Facility location with double-peaked preferences

We study the problem of locating a single facility on a real line based on the reports of self-interested agents, when agents have double-peaked preferences, with the peaks being on opposite sides of their locations. We observe that double-peaked preferences capture real-life scenarios and thus complement the well-studied notion of single-peaked preferences. As a motivating example, assume that the government plans to build a primary school along a street; an agent with single-peaked preferences would prefer having the school built exactly next to her house. However, while that would make it very easy for her children to go to school, it would also introduce several problems, such as noise or parking congestion in the morning. A 5-min walking distance would be sufficiently far for such problems to no longer be much of a factor and at the same time sufficiently close for the school to be easily accessible by the children on foot.
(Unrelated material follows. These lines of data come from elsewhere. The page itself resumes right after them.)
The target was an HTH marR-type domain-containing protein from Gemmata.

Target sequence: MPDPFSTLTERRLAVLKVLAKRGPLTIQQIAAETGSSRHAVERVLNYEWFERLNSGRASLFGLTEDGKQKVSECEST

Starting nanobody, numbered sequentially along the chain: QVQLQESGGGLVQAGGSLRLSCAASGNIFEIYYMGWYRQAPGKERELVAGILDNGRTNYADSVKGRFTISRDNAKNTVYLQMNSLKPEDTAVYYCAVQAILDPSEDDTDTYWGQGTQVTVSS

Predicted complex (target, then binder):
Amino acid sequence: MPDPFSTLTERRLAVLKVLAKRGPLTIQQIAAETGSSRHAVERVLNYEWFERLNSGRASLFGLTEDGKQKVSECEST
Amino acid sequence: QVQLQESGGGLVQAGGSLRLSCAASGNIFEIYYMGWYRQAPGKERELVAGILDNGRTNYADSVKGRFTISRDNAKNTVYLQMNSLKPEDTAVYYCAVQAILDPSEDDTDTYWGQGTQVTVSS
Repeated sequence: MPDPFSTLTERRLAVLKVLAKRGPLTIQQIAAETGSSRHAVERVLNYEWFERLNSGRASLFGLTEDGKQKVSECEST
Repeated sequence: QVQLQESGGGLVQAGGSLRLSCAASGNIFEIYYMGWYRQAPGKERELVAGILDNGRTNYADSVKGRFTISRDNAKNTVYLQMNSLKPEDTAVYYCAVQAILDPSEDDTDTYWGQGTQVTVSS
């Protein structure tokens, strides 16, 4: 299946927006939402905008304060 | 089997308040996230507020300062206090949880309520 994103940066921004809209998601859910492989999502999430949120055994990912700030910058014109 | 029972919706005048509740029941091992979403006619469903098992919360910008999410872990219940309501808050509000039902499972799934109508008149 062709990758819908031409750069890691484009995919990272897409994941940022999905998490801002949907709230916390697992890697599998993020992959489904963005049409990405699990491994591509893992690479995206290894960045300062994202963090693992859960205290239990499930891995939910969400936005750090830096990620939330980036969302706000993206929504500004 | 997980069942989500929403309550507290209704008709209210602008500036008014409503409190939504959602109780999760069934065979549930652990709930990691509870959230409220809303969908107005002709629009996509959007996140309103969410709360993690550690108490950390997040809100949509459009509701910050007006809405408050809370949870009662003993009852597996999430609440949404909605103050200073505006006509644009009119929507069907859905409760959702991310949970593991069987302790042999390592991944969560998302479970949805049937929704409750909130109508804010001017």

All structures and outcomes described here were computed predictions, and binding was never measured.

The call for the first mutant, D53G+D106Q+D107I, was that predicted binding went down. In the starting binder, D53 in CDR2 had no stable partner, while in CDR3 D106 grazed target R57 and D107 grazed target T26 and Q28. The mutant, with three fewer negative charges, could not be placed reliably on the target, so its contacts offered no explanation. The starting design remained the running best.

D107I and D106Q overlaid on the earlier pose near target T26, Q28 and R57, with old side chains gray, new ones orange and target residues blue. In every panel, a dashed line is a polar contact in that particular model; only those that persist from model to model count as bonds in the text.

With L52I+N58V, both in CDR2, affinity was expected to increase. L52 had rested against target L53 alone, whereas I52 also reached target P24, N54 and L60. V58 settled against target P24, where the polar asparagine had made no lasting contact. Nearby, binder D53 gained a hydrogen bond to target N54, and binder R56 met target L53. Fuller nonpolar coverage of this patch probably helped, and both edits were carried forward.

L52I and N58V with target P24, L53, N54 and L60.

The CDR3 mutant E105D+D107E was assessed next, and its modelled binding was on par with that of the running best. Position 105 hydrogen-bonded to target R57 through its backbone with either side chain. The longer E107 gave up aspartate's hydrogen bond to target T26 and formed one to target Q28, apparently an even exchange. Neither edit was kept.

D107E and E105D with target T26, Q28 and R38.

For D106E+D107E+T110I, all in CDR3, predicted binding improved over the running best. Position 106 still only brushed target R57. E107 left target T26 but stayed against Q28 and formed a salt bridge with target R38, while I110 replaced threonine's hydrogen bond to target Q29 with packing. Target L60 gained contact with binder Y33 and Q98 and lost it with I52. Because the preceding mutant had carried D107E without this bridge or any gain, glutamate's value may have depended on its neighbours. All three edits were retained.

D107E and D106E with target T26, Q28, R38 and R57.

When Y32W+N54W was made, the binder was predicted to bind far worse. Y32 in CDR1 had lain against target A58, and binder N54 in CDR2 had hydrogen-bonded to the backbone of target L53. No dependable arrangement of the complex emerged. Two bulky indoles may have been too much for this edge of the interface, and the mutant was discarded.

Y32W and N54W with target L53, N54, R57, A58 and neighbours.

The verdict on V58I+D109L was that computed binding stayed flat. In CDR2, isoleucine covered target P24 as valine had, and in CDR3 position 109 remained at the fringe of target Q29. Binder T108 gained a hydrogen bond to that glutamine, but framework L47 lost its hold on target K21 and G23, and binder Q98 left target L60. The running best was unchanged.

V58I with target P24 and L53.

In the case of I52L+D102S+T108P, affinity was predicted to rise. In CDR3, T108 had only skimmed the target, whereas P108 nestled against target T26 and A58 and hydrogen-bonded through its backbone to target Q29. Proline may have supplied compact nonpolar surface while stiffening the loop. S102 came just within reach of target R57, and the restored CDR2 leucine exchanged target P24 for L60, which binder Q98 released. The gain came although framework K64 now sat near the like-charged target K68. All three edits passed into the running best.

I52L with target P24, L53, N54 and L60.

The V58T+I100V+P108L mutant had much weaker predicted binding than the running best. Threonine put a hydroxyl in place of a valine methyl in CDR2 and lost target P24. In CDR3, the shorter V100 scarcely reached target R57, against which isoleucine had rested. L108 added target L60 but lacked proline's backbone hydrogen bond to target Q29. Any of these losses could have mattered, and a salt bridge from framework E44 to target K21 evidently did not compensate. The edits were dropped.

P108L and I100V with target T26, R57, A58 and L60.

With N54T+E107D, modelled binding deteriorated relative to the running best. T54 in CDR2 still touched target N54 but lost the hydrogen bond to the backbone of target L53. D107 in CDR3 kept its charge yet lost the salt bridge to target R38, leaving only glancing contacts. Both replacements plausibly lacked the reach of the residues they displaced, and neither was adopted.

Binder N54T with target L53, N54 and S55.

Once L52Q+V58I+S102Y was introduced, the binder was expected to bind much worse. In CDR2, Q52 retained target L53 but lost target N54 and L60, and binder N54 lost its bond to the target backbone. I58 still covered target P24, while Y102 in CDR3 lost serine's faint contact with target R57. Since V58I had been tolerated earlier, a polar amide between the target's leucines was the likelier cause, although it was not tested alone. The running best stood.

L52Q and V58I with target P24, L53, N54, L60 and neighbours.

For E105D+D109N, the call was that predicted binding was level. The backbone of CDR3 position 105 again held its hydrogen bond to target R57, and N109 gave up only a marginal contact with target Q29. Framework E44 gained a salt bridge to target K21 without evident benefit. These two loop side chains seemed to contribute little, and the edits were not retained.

There are two positions (symmetrically) in each direction and those would be the agent's two peaks of her double-peaked preference. Motivated by natural scenarios like the one described above, we mainly focus on the case where peaks are equidistant from the agents' locations and discuss how our results extend to more general settings. We show that most of the results for single-peaked preferences do not directly apply to this setting, which makes the problem more challenging. As our main contribution, we present a simple truthful-in-expectation mechanism that achieves an approximation ratio of $$1+b/c$$1+b/c for both the social and the maximum cost, where b is the distance of the agent from the peak and c is the minimum cost of an agent. For the latter case, we provide a 3 / 2 lower bound on the approximation ratio of any truthful-in-expectation mechanism. We also study deterministic mechanisms under some natural conditions, proving lower bounds and approximation guarantees. We prove that among a large class of reasonable strategyproof mechanisms, there is no deterministic mechanism that outperforms our truthful-in-expectation mechanism. In order to obtain this result, we first characterize mechanisms for two agents that satisfy two simple properties; we use the same characterization to prove that no mechanism in this class can be group-strategyproof.